Водитель смотрел на меня с приоткрытым ртом и ужасом в глазах. Вероятно, я говорила что-то недопустимое. Почему всегда так глупо выходит. Если врешь, но придерживаешься общепринятых высказываний — о невосполнимости утраты там, или о несчастных детях-сиротах — навеваешь скуку, зато оказываешься понятым. Если говоришь правду — наживаешь врагов и слывешь небожительницей…

— Ты говори-говори — потребовал водитель. — Не боись, доедем в лучшем виде, если по дороге не уснем. Каких таких знающих людей записки, а?
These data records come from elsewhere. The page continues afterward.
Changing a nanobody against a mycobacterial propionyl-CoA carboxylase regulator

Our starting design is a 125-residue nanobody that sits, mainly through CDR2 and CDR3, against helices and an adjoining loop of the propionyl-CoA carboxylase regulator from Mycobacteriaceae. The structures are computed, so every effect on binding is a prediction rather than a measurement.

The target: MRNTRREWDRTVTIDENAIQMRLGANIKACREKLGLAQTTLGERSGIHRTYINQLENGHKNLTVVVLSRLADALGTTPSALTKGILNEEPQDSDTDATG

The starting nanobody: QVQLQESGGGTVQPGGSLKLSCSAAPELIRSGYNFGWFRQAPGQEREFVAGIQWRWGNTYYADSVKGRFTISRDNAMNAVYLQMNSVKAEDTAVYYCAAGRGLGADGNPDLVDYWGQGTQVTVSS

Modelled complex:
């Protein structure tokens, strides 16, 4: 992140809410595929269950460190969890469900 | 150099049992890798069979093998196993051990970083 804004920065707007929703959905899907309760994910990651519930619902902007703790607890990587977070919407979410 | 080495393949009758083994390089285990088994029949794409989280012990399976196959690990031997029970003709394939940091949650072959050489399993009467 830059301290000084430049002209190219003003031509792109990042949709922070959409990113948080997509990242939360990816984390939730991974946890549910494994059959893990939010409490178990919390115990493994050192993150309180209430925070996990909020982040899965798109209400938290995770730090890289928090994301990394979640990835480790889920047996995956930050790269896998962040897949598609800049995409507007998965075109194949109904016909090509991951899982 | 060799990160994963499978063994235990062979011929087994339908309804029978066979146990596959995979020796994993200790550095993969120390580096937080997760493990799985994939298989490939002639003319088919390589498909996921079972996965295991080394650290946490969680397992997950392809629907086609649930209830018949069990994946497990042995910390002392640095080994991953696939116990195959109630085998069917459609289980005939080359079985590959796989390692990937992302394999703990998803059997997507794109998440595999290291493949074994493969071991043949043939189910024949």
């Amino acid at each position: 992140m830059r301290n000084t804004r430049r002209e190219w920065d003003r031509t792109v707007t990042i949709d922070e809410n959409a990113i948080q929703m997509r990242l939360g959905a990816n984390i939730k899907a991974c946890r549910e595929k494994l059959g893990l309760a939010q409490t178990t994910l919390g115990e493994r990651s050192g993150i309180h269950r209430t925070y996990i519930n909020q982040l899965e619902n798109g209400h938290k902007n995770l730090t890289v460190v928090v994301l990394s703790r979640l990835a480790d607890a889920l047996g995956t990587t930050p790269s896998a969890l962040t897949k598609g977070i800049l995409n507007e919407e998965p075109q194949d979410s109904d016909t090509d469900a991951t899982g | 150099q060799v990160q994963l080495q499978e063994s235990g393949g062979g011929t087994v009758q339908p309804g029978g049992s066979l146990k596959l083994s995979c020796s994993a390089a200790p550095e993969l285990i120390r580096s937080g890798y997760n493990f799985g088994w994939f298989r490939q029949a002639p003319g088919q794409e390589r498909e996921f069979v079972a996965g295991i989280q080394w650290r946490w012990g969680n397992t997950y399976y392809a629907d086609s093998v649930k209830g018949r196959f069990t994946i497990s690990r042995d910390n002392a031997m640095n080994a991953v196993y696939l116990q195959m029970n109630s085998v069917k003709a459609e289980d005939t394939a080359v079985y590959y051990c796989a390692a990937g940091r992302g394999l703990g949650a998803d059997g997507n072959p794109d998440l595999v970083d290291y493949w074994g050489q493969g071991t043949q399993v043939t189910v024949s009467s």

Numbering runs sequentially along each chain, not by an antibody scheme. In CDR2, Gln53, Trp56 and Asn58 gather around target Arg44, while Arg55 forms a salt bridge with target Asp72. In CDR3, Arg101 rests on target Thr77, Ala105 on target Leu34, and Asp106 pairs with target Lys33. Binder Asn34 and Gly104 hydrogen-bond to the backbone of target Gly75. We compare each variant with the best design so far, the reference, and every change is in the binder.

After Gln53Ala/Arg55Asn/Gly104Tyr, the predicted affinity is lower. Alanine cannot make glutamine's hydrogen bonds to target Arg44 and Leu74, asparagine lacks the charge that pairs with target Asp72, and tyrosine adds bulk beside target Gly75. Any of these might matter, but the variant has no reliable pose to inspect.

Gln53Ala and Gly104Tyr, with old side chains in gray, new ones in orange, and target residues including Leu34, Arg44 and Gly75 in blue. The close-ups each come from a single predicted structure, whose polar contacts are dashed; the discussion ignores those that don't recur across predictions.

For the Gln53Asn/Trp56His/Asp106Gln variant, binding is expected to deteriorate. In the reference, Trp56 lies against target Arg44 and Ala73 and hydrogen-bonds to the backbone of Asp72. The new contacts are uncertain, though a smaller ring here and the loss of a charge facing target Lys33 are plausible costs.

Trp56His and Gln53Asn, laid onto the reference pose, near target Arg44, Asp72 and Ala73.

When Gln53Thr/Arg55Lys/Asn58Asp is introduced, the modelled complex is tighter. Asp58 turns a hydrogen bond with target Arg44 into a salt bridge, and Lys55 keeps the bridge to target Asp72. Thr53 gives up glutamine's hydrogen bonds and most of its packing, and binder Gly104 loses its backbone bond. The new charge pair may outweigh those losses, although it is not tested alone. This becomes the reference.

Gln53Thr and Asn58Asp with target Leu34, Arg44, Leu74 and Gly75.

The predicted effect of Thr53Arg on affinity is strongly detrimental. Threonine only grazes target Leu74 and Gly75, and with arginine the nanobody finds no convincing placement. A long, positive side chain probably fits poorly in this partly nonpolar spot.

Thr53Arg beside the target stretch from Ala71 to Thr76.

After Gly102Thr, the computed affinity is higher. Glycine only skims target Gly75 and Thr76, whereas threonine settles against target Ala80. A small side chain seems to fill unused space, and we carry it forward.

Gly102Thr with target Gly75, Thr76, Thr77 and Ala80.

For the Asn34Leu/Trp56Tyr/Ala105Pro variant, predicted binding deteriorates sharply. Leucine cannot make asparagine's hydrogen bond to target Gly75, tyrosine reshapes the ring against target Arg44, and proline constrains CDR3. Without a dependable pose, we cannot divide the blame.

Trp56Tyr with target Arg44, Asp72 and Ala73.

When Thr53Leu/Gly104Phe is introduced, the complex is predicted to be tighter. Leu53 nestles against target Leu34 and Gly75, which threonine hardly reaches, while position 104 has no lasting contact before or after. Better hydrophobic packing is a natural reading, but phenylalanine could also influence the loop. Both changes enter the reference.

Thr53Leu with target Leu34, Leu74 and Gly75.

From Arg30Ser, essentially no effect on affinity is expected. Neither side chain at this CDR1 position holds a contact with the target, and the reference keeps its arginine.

— Ну не знаю… — я как-то растерялась. — В двух словах это все не расскажешь. Просто среди великих наблюдается традиция оставлять добрые, хорошие напутственные записки. И не зря. Последнее слово должно быть сказано очень осторожно, ведь оно — на века. Или написала бы, как Курт Кобейн — солист Нирваны, вы ведь знаете такую группу? — большое, искреннее письмо с объяснениями и самоанализом. «…Уже много лет я не испытывал волнения при прослушивании, а также при создании музыки, и на концертах и в процессе сочинения. Не могу передать словами, как мне стыдно за все это…» Как просто и в то же время, как много, вы не находите? И никакой агрессии, никаких упреков окружающим. Все — себе: «…Я слишком странный, угрюмый ребенок! Во мне больше нет страсти и поэтому, запомни — лучше сгореть, чем раствориться…» А заканчивается письмо наставлением о мире, любви и сострадании. «Я люблю вас! Я люблю вас!» пишет он жене с дочерью, всему миру, нам с вами… А потом берет винтовку, засовывает себе в рот и спускает курок… Вот это я понимаю — самоубийца. Умер, как Хэмингуей, и при это не дал миру повод к самосъеданию… Нет, я понимаю, конечно, что Марина — это моя подруга самубившаяся, я вам еще не говорила, как ее зовут? — болела душевным смятением, потому ничего созидательного написать не могла. Так и не писала бы. Как Башлачев из окна выбросившийся — это величайший советский рок-поэт, слышали? — или как Янка Дягилева, утопившаяся. Впрочем, о Дягилевой говорят всякое… Кое кто утверждает, что имеется предсмертная записка, другие — что Янка была поразительно жизнелюбива и наложить на себя руки не могла.